If the first section is short, the control goes directly to virus code. In this case the virus modifies program's entry address to get control when infected files are executed.
The virus code itself is encrypted by several (from two till five) polymorphic loops. The polymorphic engine in the virus is quite strong, and produces about 2Kb of polymorphic loops.
The virus also patches the Import section to get functions GetProcAddress, GetModuleHandle, CreateProcessA, WinExec and MAPISendMail when infection executable is run.
After all the virus writes its encrypted code to the end of last file section, and increases section size by patching PE header.
Intercepting Events
When the Word and PE EXE direct infection routines are complete, the virus hooks several Windows functions and stays in the Windows memory as a part of host program. The virus hooks two file access function WinExec and CreateProcessA, if they are imported by the host program from the KERNEL32.DLL. When these functions get control (a program is executed) the virus gets the program's file name, gets its directory, searches and infects PE EXE files in this directory.
Sending Emails
The virus per-process resident code also runs email infection thread, hooks MAPISendMail that is exported from MAPI32.DLL, "connect" and "recv" from WSOCK32.DLL and GetProcAddress from KERNEL32.DLL.
The first hook is used by the virus to send its copy to the Internet. When the virus intercepts this event it looks for attached data in the message. If there is no attach, the virus appends to the message infected NORMAL.DOT or infected PE EXE file (the latter is created on the disk in the C:ENIACOC.SYS file).
The "GetProcAddress", "connect" and "recv" hooks are used by the virus to realize second method of infected Emails sending. When a message arrives, the virus scans its header for "mailto:" field, gets the address from there and stores it in its own database.
The infection thread when takes control looks for email address caught by "connect" and "recv" hookers, calculates its CRC and compares with its "already infected addresses" database that is stored in the BRSCBC.DAT file in the Windows system directory. If this address was not sent yet, the virus adds it to its BRSCBC.DAT database, creates a message with NORMAL template or infected PE EXE file, and sends it by using MAPISendMail function. The subject field for the message is randomly selected from variants:
Kewl page! Improvement to your page Your page r0x0r! You must see this... Secret stuff!

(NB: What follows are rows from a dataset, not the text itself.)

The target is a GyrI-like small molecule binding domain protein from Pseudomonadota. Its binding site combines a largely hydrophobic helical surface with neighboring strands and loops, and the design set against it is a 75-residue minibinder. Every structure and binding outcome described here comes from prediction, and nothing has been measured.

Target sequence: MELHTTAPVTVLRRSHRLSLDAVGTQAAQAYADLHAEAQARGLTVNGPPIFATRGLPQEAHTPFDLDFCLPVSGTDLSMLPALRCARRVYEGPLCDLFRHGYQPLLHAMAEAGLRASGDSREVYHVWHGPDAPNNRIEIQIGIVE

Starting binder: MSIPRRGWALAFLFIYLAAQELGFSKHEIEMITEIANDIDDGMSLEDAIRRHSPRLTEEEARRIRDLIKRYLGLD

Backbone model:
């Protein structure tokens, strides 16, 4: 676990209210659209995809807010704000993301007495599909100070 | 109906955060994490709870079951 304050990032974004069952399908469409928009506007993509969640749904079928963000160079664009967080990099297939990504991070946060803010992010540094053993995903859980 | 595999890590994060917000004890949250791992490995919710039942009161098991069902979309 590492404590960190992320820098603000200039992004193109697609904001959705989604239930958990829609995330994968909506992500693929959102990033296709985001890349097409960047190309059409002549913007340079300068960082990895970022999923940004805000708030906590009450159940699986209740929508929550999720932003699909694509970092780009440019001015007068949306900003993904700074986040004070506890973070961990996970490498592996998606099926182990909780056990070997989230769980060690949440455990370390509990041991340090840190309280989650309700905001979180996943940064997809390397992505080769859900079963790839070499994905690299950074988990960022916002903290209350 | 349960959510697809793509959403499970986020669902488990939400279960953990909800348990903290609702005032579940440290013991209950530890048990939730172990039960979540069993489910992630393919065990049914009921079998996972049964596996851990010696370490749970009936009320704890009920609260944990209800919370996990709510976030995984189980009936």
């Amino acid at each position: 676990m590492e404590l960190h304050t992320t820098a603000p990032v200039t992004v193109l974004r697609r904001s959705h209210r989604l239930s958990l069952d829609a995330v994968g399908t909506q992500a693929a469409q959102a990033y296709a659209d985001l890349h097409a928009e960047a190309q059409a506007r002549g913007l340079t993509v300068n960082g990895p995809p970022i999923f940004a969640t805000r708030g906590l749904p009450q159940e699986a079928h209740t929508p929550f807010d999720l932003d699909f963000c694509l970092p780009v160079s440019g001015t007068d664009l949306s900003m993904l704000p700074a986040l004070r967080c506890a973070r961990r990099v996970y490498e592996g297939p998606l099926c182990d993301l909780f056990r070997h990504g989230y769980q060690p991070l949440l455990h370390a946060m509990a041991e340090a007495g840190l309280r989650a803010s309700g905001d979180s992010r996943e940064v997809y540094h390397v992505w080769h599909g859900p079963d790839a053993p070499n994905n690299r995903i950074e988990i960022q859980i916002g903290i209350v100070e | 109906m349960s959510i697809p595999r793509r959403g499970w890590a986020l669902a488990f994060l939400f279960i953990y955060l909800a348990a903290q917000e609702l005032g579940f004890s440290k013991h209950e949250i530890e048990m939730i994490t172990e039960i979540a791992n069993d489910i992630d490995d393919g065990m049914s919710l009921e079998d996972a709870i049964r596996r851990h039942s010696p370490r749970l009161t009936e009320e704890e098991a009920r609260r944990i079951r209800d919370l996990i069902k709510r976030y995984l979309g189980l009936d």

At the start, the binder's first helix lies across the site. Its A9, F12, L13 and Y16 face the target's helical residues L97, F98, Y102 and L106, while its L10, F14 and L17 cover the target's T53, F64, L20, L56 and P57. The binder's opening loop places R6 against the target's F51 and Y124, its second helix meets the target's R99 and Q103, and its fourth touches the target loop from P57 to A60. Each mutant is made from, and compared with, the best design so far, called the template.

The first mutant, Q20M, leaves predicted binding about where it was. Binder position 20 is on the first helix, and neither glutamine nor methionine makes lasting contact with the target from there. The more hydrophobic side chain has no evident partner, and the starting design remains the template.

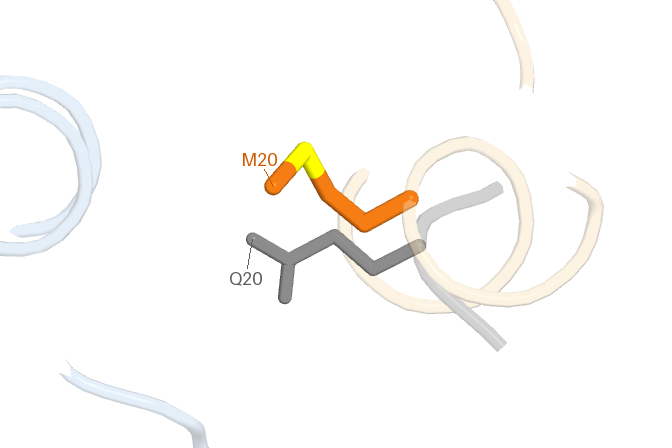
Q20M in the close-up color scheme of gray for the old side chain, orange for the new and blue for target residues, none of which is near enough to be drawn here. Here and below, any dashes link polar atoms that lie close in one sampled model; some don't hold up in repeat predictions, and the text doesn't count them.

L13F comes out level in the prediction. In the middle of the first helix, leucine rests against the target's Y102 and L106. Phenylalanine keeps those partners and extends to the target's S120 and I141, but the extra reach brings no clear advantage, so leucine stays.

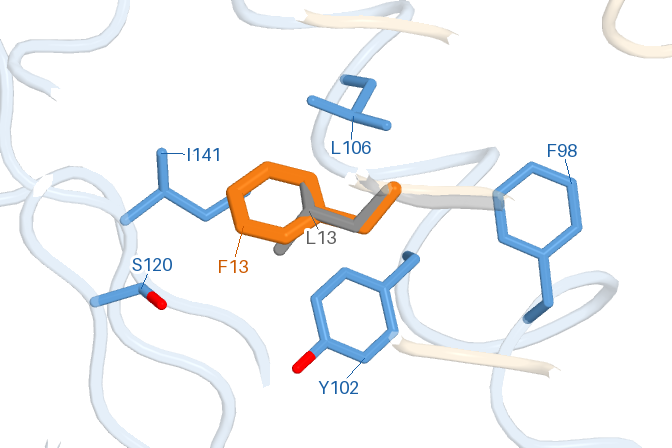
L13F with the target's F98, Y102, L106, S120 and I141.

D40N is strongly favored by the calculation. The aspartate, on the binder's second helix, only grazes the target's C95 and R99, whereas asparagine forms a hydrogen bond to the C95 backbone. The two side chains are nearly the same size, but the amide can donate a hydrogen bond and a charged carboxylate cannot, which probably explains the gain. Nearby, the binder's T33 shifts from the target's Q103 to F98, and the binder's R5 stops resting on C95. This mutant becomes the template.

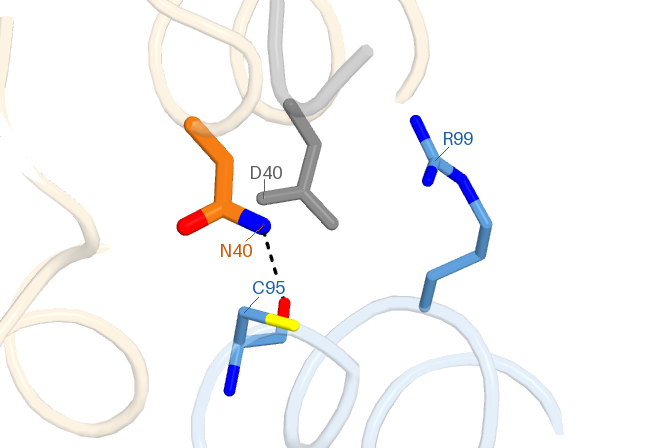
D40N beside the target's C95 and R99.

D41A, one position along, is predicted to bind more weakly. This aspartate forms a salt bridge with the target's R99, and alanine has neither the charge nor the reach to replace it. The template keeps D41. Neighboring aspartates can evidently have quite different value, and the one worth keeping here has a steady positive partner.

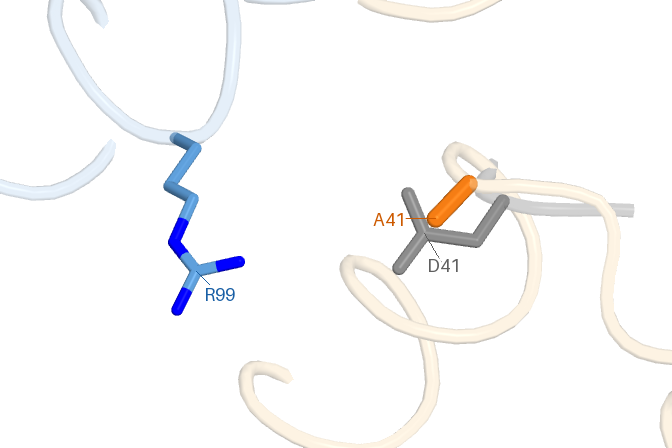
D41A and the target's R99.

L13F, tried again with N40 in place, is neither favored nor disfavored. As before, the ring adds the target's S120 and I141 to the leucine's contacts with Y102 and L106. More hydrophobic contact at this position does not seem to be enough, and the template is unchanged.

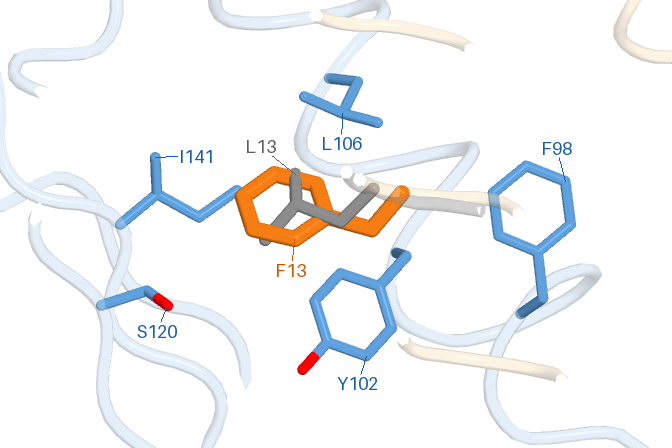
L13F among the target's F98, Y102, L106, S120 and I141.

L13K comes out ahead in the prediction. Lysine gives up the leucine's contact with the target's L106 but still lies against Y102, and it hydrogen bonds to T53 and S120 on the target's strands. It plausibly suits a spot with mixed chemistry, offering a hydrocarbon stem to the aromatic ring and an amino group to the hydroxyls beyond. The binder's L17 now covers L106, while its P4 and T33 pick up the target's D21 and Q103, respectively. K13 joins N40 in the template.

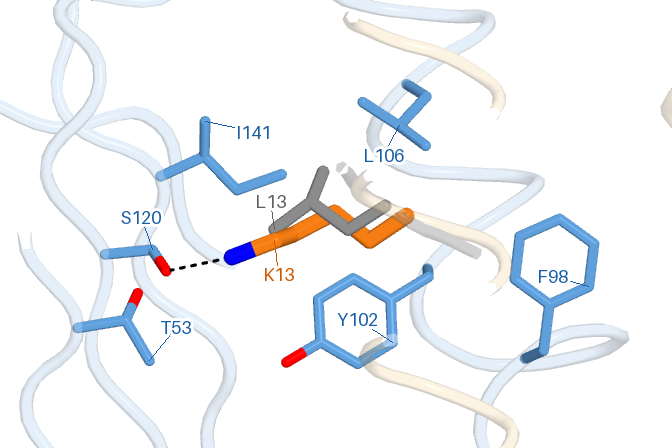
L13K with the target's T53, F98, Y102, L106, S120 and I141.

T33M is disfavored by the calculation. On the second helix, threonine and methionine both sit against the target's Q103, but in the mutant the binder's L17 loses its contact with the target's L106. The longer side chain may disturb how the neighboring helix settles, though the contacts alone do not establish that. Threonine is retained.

By using the BRSCBC.DAT database the virus avoids duplicate sendings, but on each infected program run the virus depending on its random counter deletes this file, and clears "do-not-send" database by that.
The "GetProcAddress" that is also hooked by virus TSR copy is used only to intercept "connect" and "recv" WSOCK32.DLL functions, if an application does not import these routines "by default", but activates them in case of need. To do that the "GetProcAddress" virus' hook intercepts accesses to "connect" and "recv" WSOCK32.DLL functions' addresses. If an application tries to get addresses of these routines to use Internet connections, the virus returns addresses of its own "connect" and "recv" hookers, and so intercepts Internet connection.